If there is foreign currency borrowing, let it be private and corporate and not by households or governments. In the 2008 crisis, many Eastern European economies discovered at their cost the dangers inherent in mortgages or car loans being financed in foreign currencies.

It is also true, however, that in a crisis, foreign-currency debts run up by corporations or the household sector will likely be too big to fail from the perspective of local governments, which will be under pressure both for the sake of their international credibility and for the survival of the national economy to bail them out. De facto, they constitute claims on the government budget that will need to be monitored, contained, and accounted for. It was with this in mind that the United States, United Kingdom, and European Union agreed at last year’s United Nations climate conference to provide financial support to South Africa in the financial restructuring of Eskom, its ailing power utility. This was both an energy transition strategy and a way of relieving the pressure on the South African government account arising from its implicit responsibility for Eskom’s debts.

What 2022 has revealed is that the dollar system has the resilience and strength that it does because it is deeply entrenched and buttressed by both commercial and geopolitical interests.
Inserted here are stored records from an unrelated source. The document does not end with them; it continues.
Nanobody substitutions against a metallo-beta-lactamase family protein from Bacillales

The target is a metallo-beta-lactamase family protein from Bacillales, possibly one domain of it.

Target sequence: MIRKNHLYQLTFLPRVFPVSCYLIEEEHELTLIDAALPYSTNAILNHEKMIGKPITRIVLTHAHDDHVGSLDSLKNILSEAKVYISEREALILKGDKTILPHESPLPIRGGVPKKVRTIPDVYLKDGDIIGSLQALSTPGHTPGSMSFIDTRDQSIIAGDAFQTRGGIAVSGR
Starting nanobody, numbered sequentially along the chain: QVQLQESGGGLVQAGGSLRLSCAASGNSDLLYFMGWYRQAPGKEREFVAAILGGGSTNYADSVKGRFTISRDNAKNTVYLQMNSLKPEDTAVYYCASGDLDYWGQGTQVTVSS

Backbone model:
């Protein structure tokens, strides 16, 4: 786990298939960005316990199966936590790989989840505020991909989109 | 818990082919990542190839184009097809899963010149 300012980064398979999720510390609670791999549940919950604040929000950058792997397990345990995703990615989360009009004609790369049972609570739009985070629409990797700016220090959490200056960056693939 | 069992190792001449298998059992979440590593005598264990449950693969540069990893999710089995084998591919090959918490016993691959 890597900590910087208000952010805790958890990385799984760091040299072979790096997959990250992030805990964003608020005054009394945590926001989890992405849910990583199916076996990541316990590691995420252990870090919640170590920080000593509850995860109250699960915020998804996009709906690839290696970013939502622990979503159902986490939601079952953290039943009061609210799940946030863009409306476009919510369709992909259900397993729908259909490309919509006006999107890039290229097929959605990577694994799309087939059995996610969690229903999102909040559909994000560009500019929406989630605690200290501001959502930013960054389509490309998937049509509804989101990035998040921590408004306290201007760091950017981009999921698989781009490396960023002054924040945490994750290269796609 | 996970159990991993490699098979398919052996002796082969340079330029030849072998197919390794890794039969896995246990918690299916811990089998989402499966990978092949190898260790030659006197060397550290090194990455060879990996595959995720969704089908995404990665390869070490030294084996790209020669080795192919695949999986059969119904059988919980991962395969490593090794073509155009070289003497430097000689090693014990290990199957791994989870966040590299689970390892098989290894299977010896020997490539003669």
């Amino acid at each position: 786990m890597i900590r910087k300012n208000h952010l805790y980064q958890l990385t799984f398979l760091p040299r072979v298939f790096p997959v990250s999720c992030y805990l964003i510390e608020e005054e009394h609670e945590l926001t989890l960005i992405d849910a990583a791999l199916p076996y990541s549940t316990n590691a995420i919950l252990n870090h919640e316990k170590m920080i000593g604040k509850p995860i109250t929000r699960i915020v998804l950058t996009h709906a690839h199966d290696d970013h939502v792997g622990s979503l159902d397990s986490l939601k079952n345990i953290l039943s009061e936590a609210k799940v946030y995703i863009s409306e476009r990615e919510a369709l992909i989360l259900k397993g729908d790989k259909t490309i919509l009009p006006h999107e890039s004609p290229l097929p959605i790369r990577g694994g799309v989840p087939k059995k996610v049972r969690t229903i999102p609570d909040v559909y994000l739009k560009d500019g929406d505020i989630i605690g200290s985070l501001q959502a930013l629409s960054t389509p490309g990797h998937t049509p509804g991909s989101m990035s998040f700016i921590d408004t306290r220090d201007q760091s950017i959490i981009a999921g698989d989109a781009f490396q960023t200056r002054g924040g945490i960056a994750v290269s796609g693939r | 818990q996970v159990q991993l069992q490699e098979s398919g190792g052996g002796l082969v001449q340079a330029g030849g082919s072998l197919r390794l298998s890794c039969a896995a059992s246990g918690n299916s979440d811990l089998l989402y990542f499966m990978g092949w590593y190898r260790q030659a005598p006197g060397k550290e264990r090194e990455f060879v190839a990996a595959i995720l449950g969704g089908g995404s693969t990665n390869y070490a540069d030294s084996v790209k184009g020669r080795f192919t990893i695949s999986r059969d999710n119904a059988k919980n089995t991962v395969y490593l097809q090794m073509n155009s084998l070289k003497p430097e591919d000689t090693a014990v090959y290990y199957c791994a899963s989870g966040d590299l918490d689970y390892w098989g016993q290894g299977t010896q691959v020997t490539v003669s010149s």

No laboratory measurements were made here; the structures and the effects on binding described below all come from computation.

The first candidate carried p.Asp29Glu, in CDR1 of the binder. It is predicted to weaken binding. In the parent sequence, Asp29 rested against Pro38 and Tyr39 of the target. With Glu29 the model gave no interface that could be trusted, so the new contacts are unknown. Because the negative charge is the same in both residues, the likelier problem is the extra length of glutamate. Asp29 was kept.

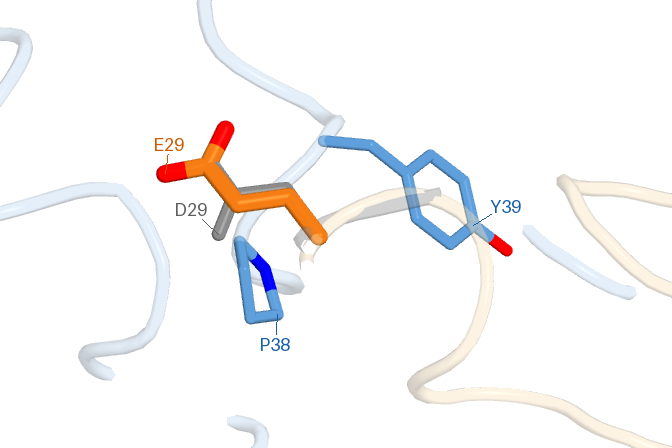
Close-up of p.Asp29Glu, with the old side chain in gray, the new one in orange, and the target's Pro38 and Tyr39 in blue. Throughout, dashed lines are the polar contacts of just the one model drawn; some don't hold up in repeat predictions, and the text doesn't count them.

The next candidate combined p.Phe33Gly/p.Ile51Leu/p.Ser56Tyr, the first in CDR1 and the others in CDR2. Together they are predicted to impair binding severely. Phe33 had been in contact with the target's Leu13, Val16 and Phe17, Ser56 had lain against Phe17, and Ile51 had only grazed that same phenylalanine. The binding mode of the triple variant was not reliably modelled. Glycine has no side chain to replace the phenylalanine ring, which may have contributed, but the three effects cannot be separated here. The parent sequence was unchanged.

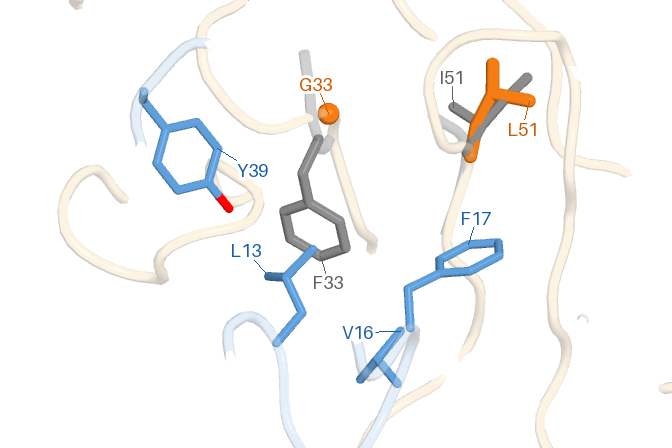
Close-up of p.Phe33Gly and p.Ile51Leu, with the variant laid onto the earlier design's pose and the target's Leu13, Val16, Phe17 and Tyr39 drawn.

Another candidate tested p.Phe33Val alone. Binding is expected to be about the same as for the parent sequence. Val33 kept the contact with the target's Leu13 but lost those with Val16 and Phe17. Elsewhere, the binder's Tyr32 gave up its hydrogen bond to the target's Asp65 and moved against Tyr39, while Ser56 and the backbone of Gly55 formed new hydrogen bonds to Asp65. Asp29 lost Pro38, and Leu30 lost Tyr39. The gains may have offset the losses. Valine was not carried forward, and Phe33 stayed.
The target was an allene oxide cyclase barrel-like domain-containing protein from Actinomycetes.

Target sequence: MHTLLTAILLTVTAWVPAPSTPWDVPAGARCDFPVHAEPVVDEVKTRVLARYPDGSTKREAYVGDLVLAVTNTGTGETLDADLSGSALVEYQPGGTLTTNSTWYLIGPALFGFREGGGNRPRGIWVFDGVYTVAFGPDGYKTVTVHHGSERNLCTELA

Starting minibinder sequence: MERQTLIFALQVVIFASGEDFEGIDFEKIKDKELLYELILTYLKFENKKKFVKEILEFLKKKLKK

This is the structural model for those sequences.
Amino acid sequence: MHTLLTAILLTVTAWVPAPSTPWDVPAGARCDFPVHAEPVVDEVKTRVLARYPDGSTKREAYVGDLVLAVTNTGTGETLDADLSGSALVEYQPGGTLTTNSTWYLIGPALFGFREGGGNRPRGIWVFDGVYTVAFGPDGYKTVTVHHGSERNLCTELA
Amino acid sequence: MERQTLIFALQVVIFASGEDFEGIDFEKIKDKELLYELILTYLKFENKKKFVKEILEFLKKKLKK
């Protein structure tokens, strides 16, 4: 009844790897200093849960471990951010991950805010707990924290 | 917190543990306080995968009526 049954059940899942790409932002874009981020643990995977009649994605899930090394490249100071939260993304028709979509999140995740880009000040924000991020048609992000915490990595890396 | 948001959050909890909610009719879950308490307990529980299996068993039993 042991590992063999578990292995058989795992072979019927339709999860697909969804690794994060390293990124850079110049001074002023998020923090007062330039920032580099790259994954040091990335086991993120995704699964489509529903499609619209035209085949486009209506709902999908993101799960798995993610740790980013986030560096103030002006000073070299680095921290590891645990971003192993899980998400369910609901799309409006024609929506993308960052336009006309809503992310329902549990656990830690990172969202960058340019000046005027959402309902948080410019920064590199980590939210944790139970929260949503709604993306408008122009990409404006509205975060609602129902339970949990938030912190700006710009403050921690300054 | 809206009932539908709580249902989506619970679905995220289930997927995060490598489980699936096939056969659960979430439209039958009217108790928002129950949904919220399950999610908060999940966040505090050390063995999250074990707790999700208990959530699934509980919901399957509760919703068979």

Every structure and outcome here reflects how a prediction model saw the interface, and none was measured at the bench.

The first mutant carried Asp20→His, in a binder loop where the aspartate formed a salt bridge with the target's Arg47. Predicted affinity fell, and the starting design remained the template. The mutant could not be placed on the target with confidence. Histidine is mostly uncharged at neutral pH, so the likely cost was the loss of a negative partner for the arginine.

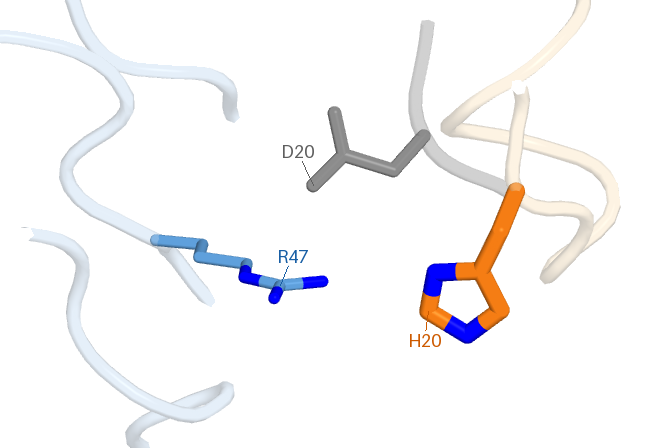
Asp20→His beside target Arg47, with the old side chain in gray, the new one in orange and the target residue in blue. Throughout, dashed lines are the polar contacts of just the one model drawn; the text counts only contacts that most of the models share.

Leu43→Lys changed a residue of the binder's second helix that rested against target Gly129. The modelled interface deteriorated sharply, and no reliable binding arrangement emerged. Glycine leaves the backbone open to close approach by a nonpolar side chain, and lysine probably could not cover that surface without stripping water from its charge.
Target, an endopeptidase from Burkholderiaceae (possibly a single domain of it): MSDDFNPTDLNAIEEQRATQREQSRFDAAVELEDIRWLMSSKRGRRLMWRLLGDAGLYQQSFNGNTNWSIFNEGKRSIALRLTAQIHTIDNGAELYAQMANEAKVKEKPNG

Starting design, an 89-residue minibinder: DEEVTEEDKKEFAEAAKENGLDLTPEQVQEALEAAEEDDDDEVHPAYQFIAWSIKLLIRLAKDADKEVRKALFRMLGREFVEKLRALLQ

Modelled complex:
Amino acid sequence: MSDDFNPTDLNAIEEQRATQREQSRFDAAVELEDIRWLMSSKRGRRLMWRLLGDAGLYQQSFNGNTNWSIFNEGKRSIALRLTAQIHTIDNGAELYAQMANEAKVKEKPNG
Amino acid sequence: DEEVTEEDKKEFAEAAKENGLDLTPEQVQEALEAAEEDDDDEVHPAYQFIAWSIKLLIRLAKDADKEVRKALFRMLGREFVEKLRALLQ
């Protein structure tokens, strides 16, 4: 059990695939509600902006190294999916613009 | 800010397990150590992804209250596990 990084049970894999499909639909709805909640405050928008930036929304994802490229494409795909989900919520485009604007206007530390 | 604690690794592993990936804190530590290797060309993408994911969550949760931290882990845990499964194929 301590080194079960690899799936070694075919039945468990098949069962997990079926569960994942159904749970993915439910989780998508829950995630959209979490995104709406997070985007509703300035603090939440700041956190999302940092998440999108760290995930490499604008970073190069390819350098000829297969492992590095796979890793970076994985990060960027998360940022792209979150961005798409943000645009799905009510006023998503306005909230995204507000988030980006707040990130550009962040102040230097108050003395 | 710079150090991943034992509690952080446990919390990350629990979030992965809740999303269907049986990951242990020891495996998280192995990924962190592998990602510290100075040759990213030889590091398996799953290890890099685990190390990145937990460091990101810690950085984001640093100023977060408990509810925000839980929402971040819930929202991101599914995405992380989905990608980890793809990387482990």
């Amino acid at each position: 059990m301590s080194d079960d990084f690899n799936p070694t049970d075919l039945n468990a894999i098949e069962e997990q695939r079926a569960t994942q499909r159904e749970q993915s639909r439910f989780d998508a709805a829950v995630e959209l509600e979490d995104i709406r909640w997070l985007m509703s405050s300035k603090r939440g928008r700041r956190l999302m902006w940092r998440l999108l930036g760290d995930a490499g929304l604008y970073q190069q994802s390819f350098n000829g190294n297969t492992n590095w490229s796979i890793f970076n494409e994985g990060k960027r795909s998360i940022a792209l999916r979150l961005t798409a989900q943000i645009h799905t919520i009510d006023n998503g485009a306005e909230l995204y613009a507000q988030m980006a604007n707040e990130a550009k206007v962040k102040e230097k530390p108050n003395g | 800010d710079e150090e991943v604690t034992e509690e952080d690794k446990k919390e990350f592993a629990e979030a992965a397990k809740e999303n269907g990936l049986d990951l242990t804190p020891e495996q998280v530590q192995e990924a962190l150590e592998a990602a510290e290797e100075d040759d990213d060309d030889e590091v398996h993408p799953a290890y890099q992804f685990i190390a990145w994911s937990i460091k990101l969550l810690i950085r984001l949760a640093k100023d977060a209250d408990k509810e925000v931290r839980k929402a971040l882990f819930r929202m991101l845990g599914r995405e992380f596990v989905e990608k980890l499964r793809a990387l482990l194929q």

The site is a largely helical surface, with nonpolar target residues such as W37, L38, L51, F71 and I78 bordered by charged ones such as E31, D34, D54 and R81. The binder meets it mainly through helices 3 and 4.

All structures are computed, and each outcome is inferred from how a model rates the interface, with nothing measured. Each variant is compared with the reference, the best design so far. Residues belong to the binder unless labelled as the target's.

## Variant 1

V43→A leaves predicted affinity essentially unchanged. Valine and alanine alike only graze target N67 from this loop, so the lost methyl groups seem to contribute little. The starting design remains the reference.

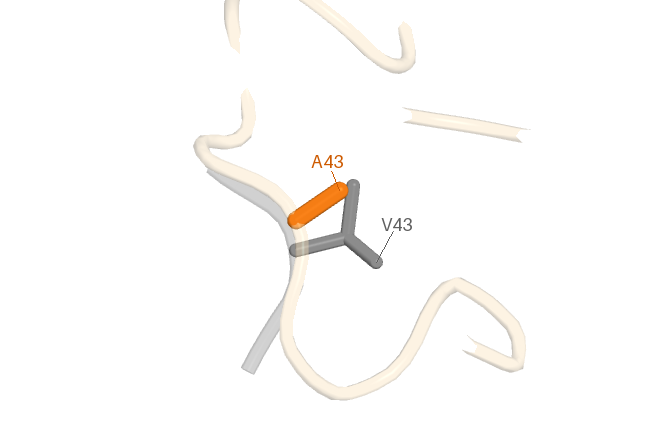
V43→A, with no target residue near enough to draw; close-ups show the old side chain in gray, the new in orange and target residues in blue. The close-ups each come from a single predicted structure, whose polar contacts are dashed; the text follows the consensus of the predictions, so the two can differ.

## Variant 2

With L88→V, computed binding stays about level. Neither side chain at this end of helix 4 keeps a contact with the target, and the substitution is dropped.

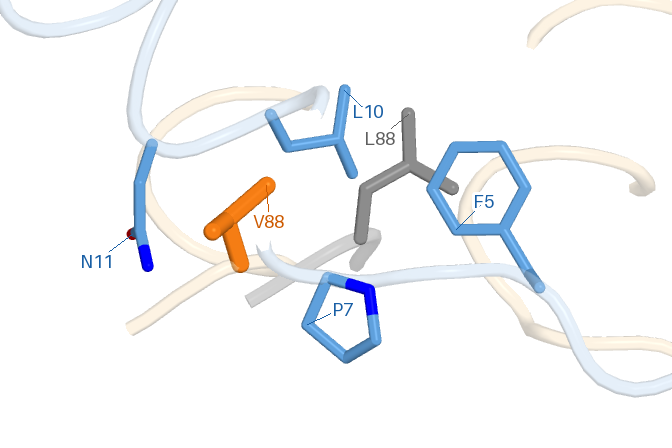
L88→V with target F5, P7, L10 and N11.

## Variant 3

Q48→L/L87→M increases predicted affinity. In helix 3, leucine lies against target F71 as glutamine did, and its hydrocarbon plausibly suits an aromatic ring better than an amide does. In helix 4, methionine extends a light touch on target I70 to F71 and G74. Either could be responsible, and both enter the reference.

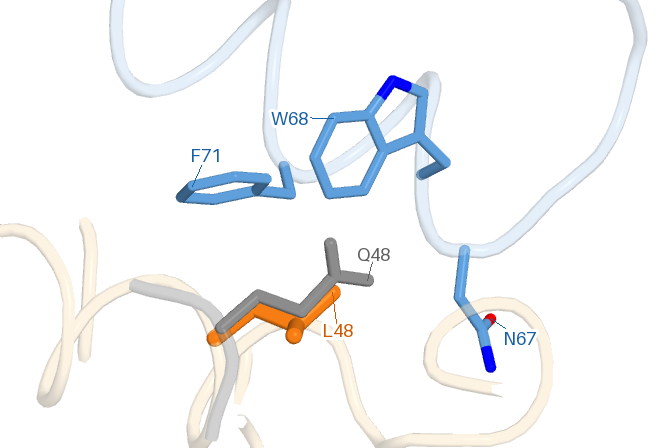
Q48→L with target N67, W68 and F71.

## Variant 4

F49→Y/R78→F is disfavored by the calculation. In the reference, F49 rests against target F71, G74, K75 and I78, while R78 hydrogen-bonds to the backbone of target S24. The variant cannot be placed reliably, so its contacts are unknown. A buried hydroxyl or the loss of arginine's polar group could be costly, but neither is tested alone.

Not for nothing the economist Daniela Gabor has coined the phrase “the Wall Street consensus” to highlight the role of investment bankers, fund managers, and their client borrowers in maintaining the dollar-based global financial network. In major crises this system becomes an overt public-private partnership secured from the top down by the liquidity swap lines extended by the Fed to the major central banks of Europe, Latin America, and Asia. In geopolitical confrontations, its reach is expanded by close cooperation between the United States and its security policy partners in Europe and East Asia. But most of the time the de-risking provided by public authorities for dollar-centered global finance remains in the background. The system appears to sustain itself based above all on the resilience of the U.S. economy and its dynamic financial markets.

In general, a strong U.S. economy promotes growth and secures the prosperity of American capital and the centrality of U.S. equity markets to global capital accumulation. It also, however, requires a tighter stance from U.S. monetary policy. Right now, it is the latter point that is critical. How severe the tension in the global economy becomes over the coming months will depend above all on how far the Fed’s tightening goes, and that depends on how rapidly American inflation cools down. If the U.S. economy remains robust, then the Fed will have to resort to higher interest rates, redoubling the squeeze. In that regard, news of a slowing U.S. economy is good news for the dollar system, because it means that the Fed may be able to ease off further interest rate increases later this year. The best case would be a mild U.S. recession with inflation coming down rapidly—the so-called soft-landing scenario. As far as the dollar system is concerned, it is still a “heads I win, tails you lose” world.